- WHAT THE TASK REQUIRES: Those lines of the data that hold the word "Every" are to be copied out.

─── EXTRACTED DATA

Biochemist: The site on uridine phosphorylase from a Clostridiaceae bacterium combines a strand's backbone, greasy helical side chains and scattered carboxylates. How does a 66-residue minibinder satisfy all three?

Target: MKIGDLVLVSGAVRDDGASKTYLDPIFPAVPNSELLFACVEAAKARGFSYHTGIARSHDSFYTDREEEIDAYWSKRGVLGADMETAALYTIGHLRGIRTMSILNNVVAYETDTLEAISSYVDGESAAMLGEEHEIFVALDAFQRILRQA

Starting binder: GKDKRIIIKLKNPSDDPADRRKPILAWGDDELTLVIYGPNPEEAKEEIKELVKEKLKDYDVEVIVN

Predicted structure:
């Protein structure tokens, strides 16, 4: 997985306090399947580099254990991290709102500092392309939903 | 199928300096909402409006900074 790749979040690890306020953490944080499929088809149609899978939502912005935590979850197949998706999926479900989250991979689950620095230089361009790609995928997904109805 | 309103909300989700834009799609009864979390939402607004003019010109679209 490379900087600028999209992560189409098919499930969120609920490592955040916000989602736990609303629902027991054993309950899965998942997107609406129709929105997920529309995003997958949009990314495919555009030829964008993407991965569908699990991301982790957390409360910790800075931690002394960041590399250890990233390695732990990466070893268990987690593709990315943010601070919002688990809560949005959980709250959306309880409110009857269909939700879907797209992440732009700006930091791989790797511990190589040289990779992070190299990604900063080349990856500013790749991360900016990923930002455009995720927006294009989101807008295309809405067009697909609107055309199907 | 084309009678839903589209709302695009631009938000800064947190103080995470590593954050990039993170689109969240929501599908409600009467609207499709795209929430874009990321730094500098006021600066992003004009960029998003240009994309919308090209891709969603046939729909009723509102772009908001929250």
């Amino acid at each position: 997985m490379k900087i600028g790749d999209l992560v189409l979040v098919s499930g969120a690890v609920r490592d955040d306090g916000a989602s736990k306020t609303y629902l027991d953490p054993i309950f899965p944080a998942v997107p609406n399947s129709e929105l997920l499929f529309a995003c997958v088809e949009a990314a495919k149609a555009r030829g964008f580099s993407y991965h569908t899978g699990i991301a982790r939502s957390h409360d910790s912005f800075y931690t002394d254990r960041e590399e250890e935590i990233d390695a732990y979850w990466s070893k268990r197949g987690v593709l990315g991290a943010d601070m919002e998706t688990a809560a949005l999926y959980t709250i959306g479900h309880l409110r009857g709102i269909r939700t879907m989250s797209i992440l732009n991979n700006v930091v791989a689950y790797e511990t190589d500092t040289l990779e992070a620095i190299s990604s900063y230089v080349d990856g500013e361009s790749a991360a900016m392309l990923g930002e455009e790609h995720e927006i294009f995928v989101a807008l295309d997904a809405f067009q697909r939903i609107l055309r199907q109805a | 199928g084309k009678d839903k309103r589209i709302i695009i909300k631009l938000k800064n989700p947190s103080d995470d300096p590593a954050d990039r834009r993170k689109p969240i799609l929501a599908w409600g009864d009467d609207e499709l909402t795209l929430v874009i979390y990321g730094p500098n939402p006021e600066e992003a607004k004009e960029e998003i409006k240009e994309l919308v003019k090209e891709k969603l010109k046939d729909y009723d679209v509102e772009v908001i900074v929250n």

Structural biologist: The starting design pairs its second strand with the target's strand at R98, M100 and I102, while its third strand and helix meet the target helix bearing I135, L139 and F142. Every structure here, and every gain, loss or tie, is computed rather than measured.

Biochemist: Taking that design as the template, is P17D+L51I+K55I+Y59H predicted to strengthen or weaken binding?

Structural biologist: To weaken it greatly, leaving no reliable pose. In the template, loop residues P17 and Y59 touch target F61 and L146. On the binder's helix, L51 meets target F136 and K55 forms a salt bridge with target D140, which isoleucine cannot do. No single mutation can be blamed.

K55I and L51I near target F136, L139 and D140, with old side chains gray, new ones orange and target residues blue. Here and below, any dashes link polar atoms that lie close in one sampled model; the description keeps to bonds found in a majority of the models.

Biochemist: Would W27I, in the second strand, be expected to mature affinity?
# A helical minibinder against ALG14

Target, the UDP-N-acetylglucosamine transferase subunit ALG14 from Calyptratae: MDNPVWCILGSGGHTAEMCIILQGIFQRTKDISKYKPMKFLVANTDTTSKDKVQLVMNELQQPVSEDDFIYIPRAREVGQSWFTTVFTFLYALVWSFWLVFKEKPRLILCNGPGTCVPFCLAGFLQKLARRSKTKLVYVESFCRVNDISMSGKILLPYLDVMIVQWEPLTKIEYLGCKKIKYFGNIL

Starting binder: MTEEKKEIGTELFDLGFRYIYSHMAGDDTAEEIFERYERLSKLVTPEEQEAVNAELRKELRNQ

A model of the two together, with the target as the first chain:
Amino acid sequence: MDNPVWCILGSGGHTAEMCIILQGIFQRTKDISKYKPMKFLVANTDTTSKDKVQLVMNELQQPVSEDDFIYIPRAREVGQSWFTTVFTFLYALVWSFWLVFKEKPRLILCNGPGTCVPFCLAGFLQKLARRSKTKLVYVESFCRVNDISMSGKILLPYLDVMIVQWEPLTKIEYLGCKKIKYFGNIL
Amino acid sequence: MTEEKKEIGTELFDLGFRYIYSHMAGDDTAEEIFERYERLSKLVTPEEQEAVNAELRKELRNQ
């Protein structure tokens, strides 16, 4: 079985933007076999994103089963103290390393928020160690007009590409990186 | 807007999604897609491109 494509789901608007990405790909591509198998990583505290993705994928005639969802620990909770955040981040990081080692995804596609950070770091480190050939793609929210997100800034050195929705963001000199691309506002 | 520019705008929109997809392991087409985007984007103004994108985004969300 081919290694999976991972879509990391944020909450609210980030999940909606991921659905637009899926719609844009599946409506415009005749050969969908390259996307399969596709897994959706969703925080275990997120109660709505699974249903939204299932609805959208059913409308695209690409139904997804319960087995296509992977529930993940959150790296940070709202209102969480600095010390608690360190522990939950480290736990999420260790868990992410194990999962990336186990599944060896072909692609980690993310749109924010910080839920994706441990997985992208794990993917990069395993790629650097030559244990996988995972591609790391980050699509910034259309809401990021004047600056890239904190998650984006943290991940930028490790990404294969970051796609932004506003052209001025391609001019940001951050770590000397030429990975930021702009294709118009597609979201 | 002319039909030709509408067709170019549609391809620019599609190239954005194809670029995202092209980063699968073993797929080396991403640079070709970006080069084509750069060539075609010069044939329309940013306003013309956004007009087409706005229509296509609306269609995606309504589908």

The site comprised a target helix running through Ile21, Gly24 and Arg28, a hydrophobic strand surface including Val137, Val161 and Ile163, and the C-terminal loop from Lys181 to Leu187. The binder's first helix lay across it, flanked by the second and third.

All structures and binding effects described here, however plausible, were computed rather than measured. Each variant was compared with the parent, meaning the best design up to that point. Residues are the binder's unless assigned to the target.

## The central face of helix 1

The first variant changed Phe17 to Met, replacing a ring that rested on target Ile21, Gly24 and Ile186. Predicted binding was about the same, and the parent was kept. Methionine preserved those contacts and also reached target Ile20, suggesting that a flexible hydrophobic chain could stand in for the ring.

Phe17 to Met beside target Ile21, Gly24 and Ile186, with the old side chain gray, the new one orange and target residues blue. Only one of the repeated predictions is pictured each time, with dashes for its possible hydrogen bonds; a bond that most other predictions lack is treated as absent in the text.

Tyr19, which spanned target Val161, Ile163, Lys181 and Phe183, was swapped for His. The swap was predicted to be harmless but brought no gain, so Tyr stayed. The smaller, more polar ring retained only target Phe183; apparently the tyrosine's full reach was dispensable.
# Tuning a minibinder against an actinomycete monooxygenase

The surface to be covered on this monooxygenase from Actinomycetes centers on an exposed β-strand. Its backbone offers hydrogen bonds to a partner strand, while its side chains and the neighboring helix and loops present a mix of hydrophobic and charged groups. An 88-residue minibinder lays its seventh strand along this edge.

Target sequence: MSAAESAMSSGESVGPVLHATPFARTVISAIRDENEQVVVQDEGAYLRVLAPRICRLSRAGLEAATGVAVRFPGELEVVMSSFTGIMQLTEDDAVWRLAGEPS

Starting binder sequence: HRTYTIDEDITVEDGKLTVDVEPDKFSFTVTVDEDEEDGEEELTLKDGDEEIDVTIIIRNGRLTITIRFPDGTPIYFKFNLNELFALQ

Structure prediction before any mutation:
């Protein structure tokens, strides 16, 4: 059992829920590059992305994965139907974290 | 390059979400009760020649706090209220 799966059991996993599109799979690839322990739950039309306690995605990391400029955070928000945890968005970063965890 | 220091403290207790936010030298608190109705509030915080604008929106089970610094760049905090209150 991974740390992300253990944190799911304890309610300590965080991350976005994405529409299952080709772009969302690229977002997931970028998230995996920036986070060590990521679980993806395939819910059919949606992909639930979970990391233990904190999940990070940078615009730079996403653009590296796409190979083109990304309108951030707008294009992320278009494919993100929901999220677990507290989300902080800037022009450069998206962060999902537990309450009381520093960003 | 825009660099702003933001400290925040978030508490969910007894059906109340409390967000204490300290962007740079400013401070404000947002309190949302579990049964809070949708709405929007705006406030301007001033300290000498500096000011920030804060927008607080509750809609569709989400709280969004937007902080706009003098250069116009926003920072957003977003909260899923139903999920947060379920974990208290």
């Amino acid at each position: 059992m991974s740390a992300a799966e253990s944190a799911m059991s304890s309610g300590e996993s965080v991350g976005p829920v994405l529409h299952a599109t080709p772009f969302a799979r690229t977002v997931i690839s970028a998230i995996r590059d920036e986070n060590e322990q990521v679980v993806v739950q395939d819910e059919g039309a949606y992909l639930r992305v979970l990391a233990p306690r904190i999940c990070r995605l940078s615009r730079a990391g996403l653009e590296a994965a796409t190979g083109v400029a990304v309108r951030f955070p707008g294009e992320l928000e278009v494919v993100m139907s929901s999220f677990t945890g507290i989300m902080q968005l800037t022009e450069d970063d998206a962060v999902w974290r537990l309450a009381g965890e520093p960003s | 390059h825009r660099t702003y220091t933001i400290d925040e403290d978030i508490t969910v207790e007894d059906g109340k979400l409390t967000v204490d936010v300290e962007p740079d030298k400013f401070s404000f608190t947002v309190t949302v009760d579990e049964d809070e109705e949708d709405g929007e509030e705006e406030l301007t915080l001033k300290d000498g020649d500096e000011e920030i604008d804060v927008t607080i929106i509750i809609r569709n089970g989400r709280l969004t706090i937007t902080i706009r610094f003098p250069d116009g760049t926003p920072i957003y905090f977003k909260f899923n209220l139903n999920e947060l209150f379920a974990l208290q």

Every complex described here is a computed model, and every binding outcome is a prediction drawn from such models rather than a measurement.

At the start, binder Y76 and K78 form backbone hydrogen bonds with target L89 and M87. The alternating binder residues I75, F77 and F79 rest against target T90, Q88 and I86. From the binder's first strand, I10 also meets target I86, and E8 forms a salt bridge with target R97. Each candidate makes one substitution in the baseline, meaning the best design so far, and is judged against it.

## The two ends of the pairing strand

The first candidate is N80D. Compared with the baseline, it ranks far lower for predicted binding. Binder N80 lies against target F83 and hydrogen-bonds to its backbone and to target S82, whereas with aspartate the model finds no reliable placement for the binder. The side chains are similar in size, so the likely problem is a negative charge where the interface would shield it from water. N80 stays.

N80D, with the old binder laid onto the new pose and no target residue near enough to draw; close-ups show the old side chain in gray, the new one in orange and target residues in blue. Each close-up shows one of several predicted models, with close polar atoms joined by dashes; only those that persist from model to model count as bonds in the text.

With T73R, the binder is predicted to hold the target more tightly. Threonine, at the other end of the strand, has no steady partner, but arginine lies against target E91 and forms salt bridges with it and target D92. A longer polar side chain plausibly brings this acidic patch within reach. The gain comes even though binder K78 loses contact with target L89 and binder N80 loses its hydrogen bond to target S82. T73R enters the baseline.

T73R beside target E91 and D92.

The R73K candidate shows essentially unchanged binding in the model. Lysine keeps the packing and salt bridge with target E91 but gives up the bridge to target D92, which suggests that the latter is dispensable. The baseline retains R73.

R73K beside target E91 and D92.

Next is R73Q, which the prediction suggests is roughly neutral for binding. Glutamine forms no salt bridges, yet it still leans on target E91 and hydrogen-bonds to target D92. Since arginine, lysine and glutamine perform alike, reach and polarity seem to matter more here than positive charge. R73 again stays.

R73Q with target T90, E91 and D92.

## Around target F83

──────

- RESULT:
Structural biologist: The starting design pairs its second strand with the target's strand at R98, M100 and I102, while its third strand and helix meet the target helix bearing I135, L139 and F142. Every structure here, and every gain, loss or tie, is computed rather than measured.
Every complex described here is a computed model, and every binding outcome is a prediction drawn from such models rather than a measurement.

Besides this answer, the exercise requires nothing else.